A Gem from Art Buchwald! - by TPO



Art Buchwald

The Big Lie *
by
Art Buchwald (1925-2007)
=== // ===

     The Great Lie Detector Test Flap has come to an end. When President Reagan signed a directive ordering thousands of government officials to hook up to a polygraph machine, Secretary of State George Shultz balked, and announced he would resign.
     The President then backed down and said the lie detector would be used only in special cases.
     What nobody knows is that it wasn’t George Shultz who was responsible for getting Mr. Reagan to rethink his security plan. It was Nancy Reagan.
     Three days after the President signed the directive, two men came into Mrs. Reagan’s sitting room and attempted to place electrodes on her head.
     Mrs. Reagan said, “What are you doing?”
     One of the men replied, “The President has ordered everyone to take a polygraph test. We wanted to get the White House people out of the way first.”
     “Leave immediately. I will never submit to a polygraph test.”
     “Gee, Mrs. Reagan. It isn’t a big deal to take one if you have nothing to hide. But it’s going to make everyone wonder about you if you refuse.”
     “I’m going to speak to the President about this.”

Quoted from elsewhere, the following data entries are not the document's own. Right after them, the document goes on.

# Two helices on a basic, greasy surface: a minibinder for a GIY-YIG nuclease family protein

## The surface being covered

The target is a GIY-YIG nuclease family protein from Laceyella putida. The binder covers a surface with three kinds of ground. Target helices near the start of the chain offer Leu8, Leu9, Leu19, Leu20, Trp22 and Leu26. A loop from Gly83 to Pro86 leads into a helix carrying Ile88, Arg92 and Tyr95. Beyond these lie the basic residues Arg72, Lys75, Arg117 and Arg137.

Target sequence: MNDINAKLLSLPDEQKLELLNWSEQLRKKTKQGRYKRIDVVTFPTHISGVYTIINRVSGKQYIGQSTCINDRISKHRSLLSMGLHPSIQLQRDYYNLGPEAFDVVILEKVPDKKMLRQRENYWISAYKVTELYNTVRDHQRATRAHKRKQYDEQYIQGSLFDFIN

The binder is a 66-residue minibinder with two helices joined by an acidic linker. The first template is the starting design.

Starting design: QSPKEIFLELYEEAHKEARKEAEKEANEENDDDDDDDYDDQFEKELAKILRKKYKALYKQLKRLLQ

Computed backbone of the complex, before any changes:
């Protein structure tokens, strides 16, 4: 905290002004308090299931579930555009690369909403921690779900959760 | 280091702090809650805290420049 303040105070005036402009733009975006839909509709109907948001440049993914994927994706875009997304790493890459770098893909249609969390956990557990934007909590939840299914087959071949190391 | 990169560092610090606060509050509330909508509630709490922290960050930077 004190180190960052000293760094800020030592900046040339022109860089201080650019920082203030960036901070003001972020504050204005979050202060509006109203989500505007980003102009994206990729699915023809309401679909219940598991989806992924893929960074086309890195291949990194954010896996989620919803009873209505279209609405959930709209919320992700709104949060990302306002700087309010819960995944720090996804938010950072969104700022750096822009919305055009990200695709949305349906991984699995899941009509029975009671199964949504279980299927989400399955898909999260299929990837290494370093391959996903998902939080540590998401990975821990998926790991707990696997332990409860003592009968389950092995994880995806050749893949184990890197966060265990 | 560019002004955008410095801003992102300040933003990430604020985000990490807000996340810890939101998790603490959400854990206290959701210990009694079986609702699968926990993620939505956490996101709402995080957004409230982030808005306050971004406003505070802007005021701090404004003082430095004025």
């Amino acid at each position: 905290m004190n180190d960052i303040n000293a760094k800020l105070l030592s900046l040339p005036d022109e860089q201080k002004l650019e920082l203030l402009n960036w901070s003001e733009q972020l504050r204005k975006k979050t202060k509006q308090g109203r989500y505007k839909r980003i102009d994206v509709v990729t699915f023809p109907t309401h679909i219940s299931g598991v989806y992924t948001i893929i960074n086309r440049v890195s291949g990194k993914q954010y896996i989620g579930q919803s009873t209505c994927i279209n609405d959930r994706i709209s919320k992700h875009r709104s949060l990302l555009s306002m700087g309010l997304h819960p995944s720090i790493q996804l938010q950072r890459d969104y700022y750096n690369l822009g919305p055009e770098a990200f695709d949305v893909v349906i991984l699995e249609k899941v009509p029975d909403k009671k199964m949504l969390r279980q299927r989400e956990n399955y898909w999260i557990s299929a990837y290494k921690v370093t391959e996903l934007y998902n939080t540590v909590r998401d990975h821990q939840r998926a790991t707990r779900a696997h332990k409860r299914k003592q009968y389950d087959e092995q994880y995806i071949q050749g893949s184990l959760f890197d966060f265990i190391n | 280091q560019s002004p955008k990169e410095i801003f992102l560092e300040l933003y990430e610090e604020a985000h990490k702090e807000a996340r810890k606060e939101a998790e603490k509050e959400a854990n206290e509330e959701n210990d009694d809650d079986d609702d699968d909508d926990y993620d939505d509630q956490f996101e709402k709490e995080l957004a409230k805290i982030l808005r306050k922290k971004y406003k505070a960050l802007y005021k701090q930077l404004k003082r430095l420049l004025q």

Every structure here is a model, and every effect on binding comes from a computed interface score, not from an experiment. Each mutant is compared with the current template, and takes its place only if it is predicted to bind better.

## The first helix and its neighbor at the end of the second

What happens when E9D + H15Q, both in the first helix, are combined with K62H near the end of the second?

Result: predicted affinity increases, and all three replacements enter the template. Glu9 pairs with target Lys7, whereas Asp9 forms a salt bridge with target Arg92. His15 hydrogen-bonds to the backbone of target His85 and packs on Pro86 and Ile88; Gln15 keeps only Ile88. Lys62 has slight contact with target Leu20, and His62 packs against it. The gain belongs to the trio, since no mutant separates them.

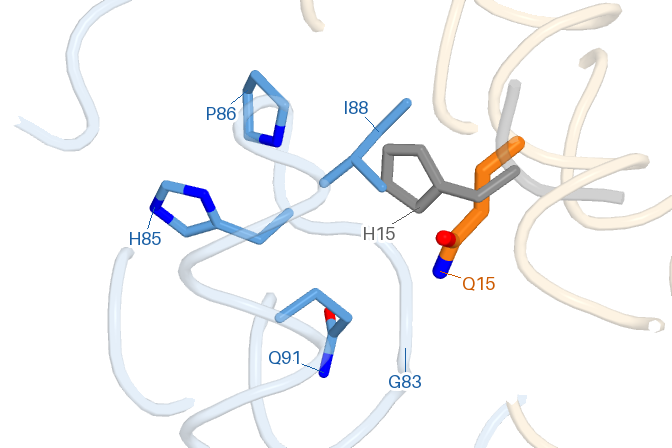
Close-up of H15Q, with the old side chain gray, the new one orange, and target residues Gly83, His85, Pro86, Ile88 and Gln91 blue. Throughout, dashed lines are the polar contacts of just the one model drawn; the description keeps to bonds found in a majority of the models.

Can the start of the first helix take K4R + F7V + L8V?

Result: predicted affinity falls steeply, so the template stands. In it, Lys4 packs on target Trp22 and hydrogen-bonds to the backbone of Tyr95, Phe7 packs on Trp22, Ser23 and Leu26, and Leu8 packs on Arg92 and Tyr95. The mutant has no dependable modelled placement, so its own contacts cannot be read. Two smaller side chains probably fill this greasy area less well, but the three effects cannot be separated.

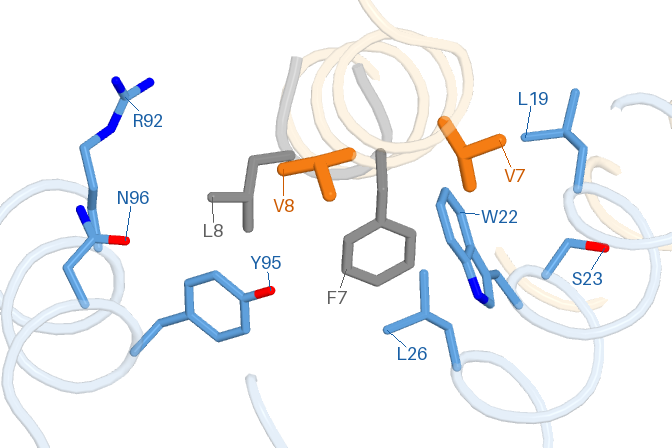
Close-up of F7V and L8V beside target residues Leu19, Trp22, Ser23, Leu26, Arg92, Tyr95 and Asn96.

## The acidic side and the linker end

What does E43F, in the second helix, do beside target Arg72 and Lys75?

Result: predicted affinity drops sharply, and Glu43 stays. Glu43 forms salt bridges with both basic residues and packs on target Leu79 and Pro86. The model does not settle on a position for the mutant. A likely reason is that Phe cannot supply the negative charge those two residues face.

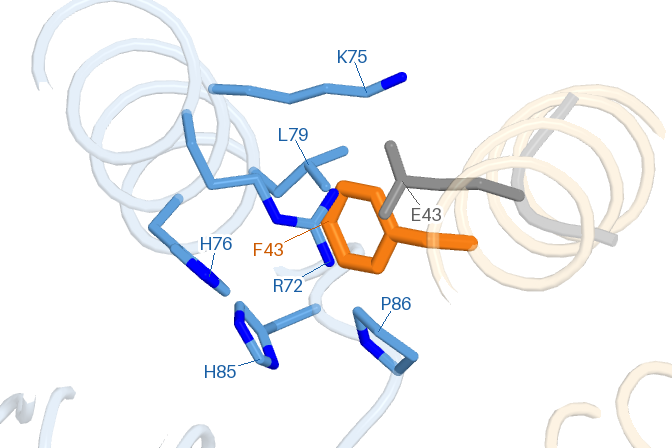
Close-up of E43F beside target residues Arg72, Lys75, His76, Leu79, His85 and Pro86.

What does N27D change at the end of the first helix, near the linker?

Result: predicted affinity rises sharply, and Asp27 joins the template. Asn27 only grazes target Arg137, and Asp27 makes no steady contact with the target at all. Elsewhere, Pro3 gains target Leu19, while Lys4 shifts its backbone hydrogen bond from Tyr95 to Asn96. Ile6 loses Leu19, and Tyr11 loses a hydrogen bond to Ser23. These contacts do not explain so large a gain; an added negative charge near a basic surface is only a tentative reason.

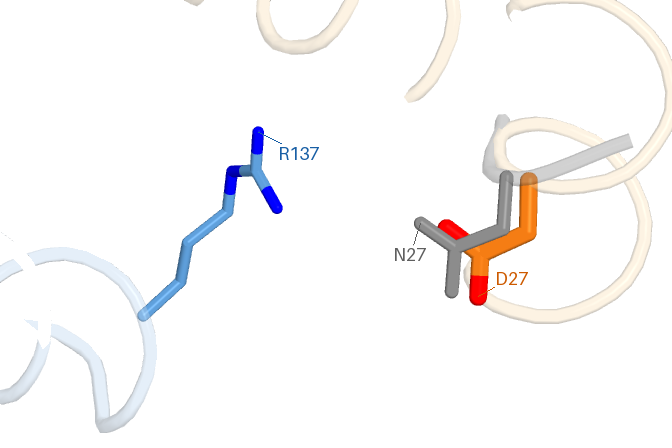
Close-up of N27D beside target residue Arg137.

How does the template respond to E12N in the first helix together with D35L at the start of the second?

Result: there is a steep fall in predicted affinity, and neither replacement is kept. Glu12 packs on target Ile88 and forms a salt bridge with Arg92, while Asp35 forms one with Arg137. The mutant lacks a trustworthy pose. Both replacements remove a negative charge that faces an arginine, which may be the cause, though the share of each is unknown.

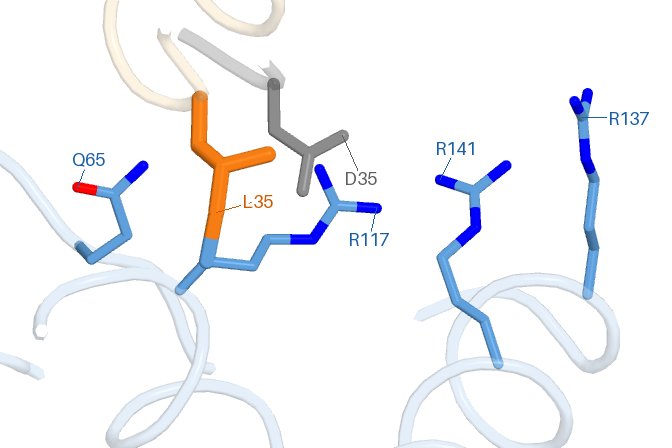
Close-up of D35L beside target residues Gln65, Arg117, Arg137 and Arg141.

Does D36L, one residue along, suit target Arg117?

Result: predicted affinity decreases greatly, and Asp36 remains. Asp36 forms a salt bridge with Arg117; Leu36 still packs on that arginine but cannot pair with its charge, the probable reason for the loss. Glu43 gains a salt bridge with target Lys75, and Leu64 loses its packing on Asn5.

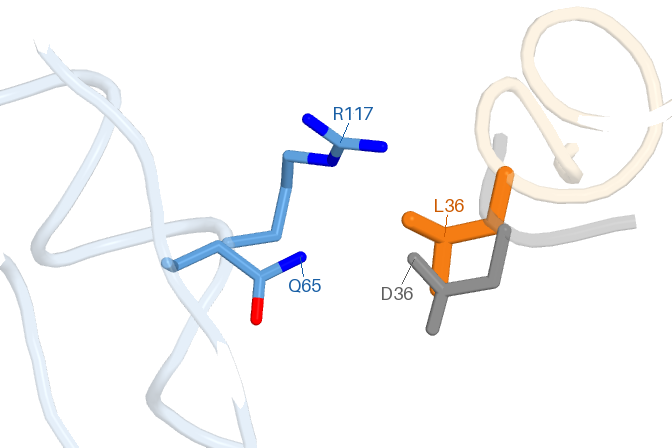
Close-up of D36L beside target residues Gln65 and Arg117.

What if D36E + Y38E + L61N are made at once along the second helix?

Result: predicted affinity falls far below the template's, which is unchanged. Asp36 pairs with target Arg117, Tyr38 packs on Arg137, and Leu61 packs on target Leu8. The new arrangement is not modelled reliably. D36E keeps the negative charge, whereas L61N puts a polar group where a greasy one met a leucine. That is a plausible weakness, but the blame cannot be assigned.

     “Nancy, why are you getting your hair done so early?”
     “These are not hair curlers, Ronnie. They are electrodes for a polygraph test. Will you please tell me why I have to submit to one?”
     “I can’t very well ask George Shultz to take the test if I won’t ask my own wife.”
     “Ronnie, have I ever lied to you?”
     “Of course not. That’s why I wasn’t afraid to okay the polygraph for you. I knew you would pass with flying colors. Can’t you see the headlines--- ‘Nancy Reagan Tells Truth Again.’ "
     “There’s no reason for me to take a test. I don’t know any state secrets.”
     “That’s the point, Nancy. If you did know any secrets, the threat of a lie detector test would make you think twice before you passed them on.”
     “Ronnie, why are you making everyone do this?”
     “Bill Webster and Cap Weinberger think it is a dandy idea. They believe the tests will have a chilling effect on would-be traitors.”
     “Am I considered a would-be traitor?”
     “Of course not. I know it , and you know it, but how can I prove it to everyone else if I can’t produce the results of your polygraph tests?”
     “Everyone says lie detector tests are no good. They can’t even be used in court as evidence. And they violate people’s civil rights.”
     “I have done more for civil rights than any President in the past fifty years. Let me read you a letter I received from a little girl in Iowa.”
     “Ronnie, I want those men out of the boudoir in two minutes.”
     “Nancy, you are the crown jewel in my administration’s polygraph program. We’ll make the questions very simple, such as, why did you exile our dog Lucky to the ranch in California?”
     “I’ve never hesitated to cooperate with you before, Ronnie. But this time the answer is NO.”
     “Since you feel that way about it, I’ll cancel the lie detector program. But when the next commie spy surfaces in the government, you’ll have nobody to blame but George Schultz and yourself.”